Читать «Годы в Вольфенбюттеле. Жизнь Жан-Поля Фридриха Рихтера» онлайн - страница 117

Герхард Вальтер Менцель

Но важнее, чем эта школа и следующая школа и даже университет, было для юноши знакомство с двумя людьми, которые на долгое время станут для него наставниками. Это два молодых теолога, стоящие в оппозиции к ортодоксальному церковному учению, сторонники гетеродоксии, как называют рационалистическую теологию Просвещения. То, что отец допускает их влияние, вызвано, пожалуй, не столько его терпимостью, сколько начинающейся резиньяцией.

Капеллан Иоганн Самуэль Фёлькель распознал чрезвычайную одаренность мальчика, который не отрывается от занятий, когда тот приходит в гости к Рихтерам. Он просит разрешения давать ему дополнительные уроки и жертвует ради этого своим ежедневным послеобеденным отдыхом. Преподавание географии у него сводится к заданиям рисовать по памяти географические карты, зато уроки теологии не только развивают литературный стиль ребенка, но направляют его мышление на путь, которому он всегда будет верен, — на путь к Просвещению.

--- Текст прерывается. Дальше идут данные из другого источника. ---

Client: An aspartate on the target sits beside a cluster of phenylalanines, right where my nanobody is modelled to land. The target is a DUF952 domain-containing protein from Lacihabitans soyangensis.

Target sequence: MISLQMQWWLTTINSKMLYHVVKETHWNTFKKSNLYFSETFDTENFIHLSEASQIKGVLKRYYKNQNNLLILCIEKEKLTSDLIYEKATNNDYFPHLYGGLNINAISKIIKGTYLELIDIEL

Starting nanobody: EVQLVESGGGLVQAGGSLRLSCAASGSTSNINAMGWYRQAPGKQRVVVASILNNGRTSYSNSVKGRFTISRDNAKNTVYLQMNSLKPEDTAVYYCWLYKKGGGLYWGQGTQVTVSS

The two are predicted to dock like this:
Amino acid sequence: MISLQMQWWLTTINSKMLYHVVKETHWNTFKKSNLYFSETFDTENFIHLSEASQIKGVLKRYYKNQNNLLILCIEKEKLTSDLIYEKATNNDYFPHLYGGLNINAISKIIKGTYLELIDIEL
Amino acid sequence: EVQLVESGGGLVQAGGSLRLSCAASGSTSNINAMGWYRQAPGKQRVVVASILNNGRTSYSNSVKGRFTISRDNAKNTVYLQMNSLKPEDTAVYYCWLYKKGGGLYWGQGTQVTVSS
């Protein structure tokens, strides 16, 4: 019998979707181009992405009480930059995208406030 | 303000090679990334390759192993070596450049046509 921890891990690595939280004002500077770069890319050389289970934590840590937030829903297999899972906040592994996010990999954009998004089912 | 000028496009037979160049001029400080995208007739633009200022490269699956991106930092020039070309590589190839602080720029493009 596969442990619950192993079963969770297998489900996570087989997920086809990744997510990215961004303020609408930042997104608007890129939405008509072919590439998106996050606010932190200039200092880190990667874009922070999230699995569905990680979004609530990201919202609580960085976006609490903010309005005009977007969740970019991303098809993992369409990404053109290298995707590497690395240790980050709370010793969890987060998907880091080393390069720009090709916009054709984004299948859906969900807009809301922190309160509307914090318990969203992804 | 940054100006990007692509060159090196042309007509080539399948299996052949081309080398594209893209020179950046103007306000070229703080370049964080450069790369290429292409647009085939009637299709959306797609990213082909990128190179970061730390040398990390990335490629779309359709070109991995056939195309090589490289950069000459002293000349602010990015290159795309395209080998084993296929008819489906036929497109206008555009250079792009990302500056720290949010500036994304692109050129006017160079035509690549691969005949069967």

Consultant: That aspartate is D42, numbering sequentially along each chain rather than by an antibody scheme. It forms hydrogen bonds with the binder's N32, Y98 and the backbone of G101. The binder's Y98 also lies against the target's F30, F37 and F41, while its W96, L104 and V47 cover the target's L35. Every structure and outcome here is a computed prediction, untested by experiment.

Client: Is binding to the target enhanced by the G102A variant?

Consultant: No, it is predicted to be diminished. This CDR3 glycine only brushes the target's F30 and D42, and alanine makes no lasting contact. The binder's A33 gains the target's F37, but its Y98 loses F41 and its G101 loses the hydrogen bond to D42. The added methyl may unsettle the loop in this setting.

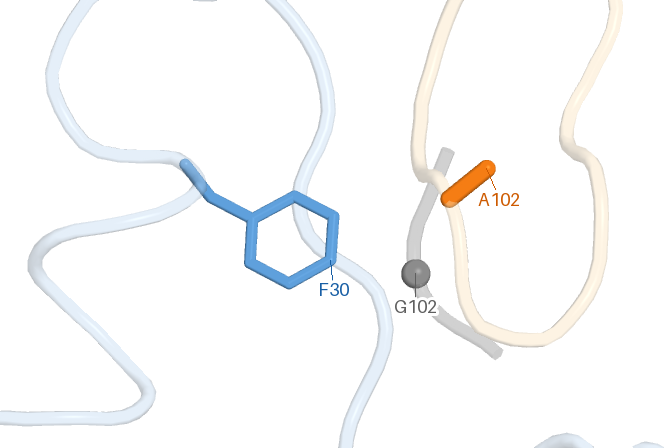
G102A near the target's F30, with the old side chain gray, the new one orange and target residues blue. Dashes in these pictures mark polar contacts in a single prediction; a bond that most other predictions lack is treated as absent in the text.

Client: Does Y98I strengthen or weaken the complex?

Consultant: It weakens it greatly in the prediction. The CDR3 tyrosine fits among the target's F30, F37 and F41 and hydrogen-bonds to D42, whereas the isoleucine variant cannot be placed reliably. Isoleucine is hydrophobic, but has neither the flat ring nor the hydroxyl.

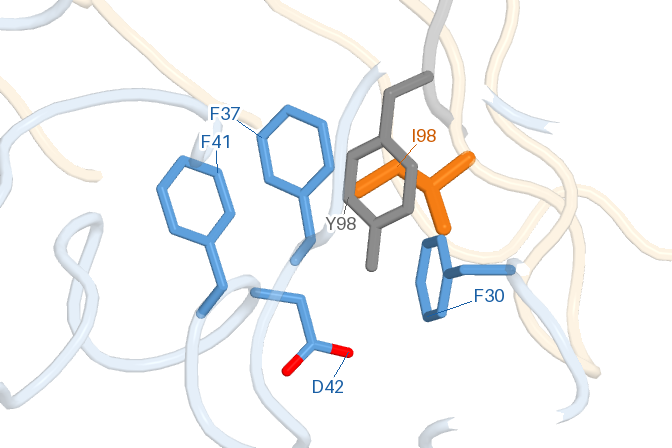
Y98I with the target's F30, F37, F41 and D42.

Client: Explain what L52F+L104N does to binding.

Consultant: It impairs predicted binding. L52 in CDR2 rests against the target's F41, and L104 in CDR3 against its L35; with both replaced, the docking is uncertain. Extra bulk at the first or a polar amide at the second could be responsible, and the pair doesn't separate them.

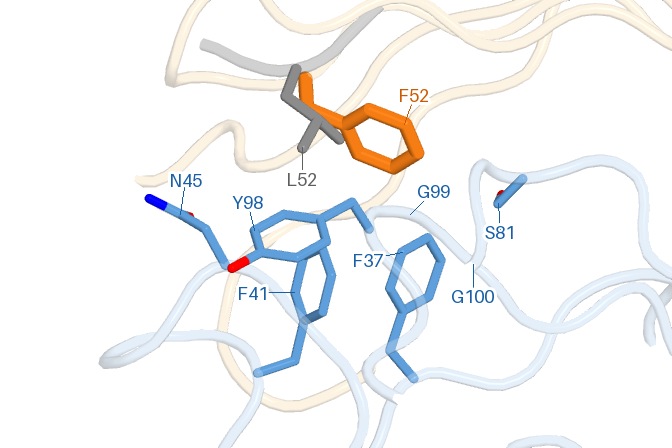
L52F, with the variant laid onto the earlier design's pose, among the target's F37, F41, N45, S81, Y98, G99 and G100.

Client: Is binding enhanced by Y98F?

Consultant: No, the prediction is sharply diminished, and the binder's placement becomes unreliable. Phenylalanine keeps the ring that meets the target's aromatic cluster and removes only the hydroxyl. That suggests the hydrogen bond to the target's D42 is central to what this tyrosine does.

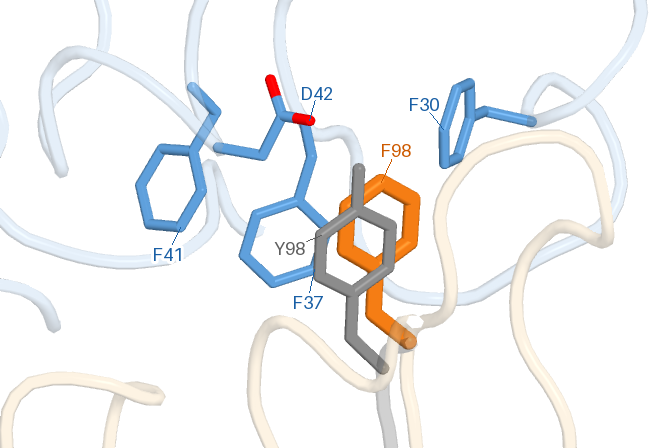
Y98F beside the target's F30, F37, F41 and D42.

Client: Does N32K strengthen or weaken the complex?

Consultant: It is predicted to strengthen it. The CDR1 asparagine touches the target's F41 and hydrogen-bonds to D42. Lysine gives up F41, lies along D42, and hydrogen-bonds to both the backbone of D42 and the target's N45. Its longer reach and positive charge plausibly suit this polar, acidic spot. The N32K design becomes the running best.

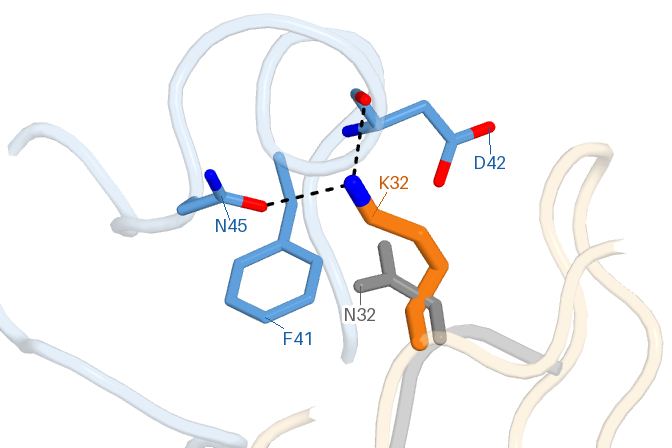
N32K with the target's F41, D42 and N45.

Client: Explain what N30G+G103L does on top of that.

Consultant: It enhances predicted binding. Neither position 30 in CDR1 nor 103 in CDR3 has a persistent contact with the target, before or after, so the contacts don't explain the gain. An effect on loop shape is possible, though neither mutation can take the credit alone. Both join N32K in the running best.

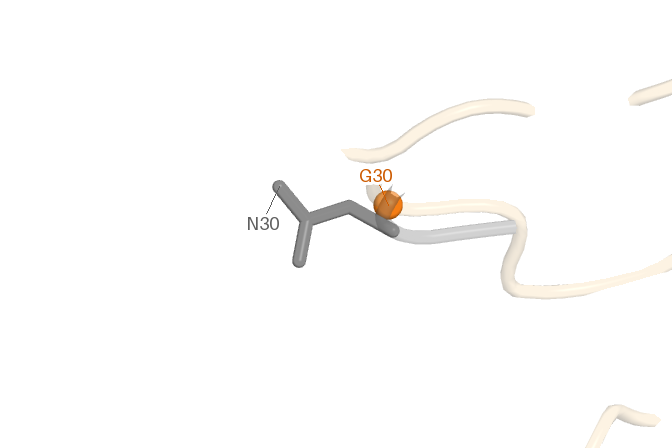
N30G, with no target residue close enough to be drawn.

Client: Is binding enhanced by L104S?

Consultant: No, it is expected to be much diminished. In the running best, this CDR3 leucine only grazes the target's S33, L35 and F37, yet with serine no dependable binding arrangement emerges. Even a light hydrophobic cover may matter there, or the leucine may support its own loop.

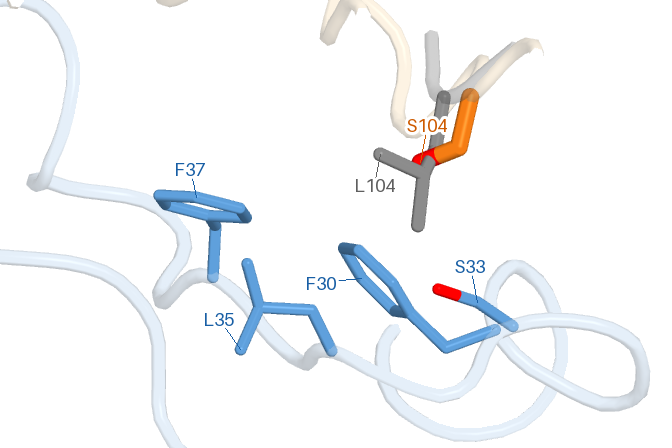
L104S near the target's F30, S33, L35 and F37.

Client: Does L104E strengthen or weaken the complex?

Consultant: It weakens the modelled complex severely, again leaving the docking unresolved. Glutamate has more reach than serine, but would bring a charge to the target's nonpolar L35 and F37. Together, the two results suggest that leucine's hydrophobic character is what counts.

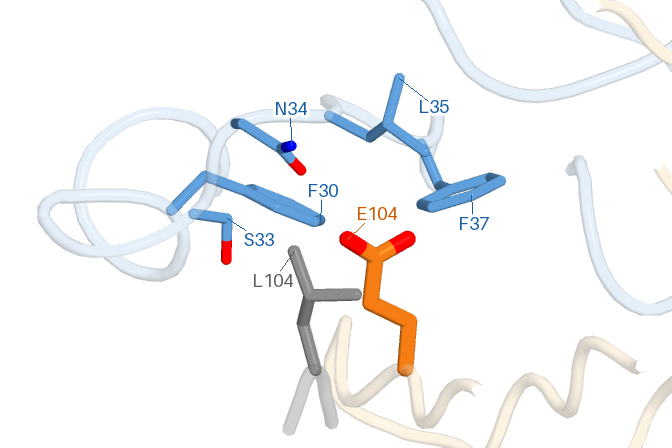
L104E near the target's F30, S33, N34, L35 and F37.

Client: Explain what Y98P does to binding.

Начинается это довольно безобидно с уже покрывшихся пылью «Первых основ всемирной мудрости». Автор, профессор Готшед, литературный вождь тридцатых годов и провозвестник новой немецкой буржуазной драмы (позднее подвергавшийся многим издевкам), из Лейпцига распространял и свои опирающиеся на Вольфа теории об основанном на разуме христианстве, постоянно заботясь о том, как бы не столкнуться с догматиками. «При всей пустоте и сухости» они новизной своей действовали на воспитанного в ортодоксии юношу «как живительная вода». Но по-настоящему загорается он, когда начинает изучать новейших гетеродоксов, из которых он в автобиографии потом назовет Нёссельта и Иерузалема.

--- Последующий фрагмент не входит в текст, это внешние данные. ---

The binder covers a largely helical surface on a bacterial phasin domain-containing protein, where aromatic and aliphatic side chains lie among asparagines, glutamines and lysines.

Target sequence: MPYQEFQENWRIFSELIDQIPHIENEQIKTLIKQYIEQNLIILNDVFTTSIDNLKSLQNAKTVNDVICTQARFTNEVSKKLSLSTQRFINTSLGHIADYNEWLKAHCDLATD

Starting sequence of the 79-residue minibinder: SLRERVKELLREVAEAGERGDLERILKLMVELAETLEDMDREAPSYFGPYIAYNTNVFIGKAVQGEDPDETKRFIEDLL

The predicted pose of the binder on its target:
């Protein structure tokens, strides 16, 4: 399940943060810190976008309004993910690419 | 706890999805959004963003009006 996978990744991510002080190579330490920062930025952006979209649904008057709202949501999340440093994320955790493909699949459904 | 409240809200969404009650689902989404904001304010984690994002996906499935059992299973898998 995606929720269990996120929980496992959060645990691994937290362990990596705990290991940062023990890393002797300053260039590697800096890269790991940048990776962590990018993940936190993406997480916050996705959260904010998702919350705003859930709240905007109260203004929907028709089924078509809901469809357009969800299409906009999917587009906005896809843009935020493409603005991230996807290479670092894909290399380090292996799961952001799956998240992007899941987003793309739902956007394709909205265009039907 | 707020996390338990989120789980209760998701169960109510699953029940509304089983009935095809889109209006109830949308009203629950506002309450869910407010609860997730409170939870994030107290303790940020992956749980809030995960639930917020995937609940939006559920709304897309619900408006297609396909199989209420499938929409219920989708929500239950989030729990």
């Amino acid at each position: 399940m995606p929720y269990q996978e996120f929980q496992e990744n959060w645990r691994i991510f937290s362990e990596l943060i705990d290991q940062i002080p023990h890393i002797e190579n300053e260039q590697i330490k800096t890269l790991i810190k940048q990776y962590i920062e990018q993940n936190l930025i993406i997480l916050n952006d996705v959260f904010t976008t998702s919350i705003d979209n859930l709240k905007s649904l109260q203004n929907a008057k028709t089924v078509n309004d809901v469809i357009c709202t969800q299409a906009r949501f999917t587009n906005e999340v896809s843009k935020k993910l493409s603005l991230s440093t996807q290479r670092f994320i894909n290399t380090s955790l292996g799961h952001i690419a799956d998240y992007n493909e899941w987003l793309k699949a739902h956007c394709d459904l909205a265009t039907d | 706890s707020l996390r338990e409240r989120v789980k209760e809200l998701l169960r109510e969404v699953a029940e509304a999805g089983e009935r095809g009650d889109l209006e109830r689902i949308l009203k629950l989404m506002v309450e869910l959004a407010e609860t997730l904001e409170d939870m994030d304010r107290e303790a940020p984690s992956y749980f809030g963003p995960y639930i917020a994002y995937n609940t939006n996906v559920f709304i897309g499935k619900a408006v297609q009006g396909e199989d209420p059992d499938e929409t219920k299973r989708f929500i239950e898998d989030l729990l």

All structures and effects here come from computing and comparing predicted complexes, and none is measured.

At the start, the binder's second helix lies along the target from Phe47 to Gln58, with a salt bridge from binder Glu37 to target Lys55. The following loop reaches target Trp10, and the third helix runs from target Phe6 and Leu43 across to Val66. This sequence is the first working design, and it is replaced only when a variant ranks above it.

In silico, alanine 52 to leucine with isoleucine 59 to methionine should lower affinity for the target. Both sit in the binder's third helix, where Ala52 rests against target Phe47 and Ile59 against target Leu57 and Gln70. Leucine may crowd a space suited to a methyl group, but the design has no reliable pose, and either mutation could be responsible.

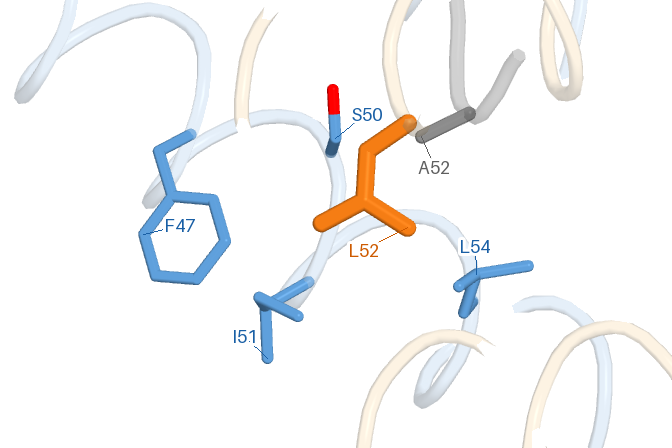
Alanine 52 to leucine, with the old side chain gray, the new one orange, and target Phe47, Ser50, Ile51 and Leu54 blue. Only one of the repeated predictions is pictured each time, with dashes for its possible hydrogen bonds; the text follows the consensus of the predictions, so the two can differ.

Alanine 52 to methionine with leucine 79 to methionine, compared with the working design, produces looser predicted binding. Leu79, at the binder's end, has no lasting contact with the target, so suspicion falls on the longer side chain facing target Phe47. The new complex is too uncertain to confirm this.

Иоганн Август Нёссельт, профессор в Галле, был человеком прямым. «Плоды духа растут лишь на почве свободы», — внушал он позднее, правда безуспешно, Фридриху Вильгельму II Прусскому, когда тот ограничил свободу обучения в университетах. Несколькими годами ранее Лессинг сказал о Нёссельте, что он «все-таки являет собой тип теолога, каким ему надлежит быть», имея, вероятно, в виду не только его твердые убеждения, но и научные достижения, сказавшиеся прежде всего в критике догмы. По различным поводам он упрекал прусскую государственную власть в том, что она стремится внедрять благочестие за счет правды. Он называл это благочестивым обманом, который пробуждает подозрительность и ненависть к любой религии. «Власть не может предписывать, как следует… понимать сочинение — так или этак», даже библия «всего лишь предмет для научного исследования».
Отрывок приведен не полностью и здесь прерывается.